Uric Acid in Relation to Type 2 Diabetes Mellitus Associated with Hypertension
1140-1143
Correspondence
Dr. Shabana S,
Associate Professor, Department of Biochemistry,
Dr. Pinnamaneni Siddhartha Institute of Medical Sciences
and Research Foundation, Chinna Avutapalli - 521286,
Gannavaram Mdl, Krishna Dt, A.P. India.
Phone: +919848310952
E-mail: shabanashireen2000@yahoo.com
Introduction: The role of uric acid in the progression of prediabetes to diabetes has been known. However, conflicting data exist as regards the serum uric acid (UA) levels in type 2 diabetes mellitus, which are associated with risk factors and complications.
Objective: The present study was designed to look for any association of serum uric acid with hypertension in type 2 diabetes mellitus, taking into consideration the relevant clinical, biochemical and the anthropometric data.

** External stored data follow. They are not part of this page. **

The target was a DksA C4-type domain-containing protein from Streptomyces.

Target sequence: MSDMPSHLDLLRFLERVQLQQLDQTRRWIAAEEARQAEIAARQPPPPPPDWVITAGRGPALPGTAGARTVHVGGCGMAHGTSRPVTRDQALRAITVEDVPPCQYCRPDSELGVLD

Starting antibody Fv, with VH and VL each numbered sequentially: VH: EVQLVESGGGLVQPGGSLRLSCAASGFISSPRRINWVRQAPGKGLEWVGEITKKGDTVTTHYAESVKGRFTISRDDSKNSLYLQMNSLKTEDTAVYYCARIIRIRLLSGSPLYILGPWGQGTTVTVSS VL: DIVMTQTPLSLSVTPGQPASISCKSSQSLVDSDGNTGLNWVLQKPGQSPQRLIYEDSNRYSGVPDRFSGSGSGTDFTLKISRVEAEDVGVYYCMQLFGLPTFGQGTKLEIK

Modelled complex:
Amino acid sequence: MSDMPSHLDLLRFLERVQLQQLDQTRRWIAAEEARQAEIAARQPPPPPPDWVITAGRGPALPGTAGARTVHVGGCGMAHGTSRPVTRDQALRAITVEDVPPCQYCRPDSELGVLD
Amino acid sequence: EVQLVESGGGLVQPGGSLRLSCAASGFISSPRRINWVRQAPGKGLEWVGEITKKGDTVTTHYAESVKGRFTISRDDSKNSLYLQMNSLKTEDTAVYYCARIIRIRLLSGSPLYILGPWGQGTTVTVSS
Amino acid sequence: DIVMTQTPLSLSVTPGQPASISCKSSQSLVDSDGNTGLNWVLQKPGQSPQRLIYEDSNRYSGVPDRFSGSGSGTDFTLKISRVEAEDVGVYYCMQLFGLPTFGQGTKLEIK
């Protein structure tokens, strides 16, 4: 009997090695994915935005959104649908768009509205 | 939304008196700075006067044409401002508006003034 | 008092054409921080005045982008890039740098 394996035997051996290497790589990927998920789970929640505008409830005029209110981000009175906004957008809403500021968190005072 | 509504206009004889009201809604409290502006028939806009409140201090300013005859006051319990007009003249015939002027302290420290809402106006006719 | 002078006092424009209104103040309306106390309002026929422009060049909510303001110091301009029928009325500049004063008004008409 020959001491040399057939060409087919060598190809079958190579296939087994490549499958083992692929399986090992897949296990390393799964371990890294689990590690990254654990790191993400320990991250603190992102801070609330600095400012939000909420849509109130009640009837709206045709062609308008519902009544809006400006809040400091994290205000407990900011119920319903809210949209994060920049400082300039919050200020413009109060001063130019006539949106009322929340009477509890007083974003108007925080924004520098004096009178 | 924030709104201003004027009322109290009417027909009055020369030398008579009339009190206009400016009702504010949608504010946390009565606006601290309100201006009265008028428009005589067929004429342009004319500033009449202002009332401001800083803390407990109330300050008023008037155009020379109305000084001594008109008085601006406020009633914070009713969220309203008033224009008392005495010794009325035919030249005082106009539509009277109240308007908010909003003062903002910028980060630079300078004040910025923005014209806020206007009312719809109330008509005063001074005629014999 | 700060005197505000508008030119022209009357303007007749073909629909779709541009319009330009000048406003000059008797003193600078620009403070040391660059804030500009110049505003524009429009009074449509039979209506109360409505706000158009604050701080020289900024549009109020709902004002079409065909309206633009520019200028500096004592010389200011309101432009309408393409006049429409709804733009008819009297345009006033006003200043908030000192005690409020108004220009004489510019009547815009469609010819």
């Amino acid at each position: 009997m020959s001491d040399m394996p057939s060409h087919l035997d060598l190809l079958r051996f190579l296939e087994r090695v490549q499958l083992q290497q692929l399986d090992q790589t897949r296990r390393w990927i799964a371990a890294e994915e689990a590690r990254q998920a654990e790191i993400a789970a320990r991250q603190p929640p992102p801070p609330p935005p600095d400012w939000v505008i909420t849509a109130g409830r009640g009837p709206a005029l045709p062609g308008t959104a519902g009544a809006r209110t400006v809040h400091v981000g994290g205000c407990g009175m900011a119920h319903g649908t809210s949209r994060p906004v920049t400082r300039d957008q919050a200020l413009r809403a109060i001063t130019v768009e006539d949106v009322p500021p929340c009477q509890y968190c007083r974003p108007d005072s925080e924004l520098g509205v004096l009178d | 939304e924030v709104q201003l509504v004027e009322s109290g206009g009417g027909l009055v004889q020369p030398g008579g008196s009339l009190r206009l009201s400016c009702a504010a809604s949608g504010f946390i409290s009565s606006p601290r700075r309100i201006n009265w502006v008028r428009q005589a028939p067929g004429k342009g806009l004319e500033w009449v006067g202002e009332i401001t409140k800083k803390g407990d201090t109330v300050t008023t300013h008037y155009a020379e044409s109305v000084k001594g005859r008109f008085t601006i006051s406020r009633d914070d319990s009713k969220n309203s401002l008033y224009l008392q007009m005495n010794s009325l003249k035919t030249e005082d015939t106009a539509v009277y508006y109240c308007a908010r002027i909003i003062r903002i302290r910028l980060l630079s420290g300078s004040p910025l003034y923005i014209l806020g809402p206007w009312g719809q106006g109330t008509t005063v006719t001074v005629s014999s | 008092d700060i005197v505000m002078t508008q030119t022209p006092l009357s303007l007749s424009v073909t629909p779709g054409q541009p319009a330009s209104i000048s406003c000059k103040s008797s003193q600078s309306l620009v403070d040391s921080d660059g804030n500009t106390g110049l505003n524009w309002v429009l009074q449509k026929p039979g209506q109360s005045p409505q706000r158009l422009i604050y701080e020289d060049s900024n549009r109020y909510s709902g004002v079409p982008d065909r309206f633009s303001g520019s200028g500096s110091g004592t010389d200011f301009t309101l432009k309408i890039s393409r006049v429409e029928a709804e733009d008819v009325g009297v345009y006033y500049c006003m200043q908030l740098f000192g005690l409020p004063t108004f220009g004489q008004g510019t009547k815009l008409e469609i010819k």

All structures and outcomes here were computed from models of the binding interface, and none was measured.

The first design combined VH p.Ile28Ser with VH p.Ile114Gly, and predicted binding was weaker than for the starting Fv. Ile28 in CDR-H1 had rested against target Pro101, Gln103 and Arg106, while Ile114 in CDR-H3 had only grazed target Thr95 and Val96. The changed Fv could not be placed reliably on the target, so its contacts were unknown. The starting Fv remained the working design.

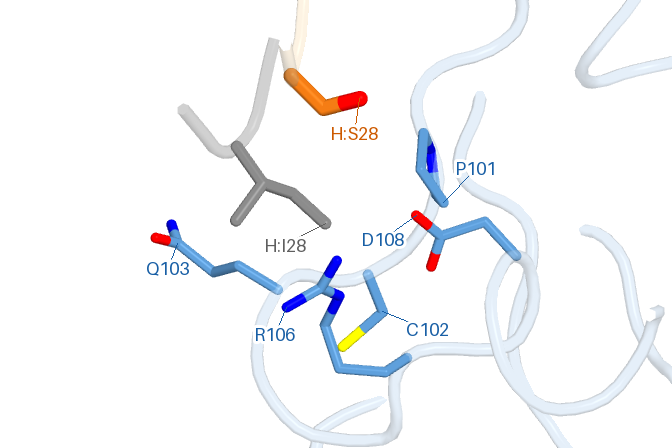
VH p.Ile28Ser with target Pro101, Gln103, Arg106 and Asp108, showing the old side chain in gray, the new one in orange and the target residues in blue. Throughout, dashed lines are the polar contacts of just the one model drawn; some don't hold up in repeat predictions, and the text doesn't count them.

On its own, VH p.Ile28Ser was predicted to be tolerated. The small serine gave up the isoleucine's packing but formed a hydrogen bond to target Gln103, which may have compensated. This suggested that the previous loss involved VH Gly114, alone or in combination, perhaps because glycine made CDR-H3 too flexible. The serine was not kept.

Material and methods: Fifty patients with type 2 diabetes mellitus and 50 healthy controls were included in this study. They were further divided into different groups, based on the sex, the duration of diabetes, and the diabetes which was complicated with hypertension.
Results: The circulatory levels of glucose, total cholesterol and triglycerides were found to be elevated in the diabetics of either sex as compared to those in the controls. There was no significant difference in the serum uric acid levels between the diabetics and the non-diabetics, either in males or females. A negative correlation was observed between the fasting plasma glucose and the serum uric acid levels in both male [r = −0.60] and female [r = −0.60] diabetic patients. The serum uric acid levels marginally decreased with an increased duration of diabetes. The hypertensive male and female diabetics were found to have significantly decreased (P < 0.05) serum uric acid levels as compared to the corresponding non-hypertensive diabetics.
Conclusion: It was concluded from the present study that there occurs a significant decrease in the serum uric acid levels in hypertensive diabetics (both in males and females) in comparison with the non-hypertensive diabetics.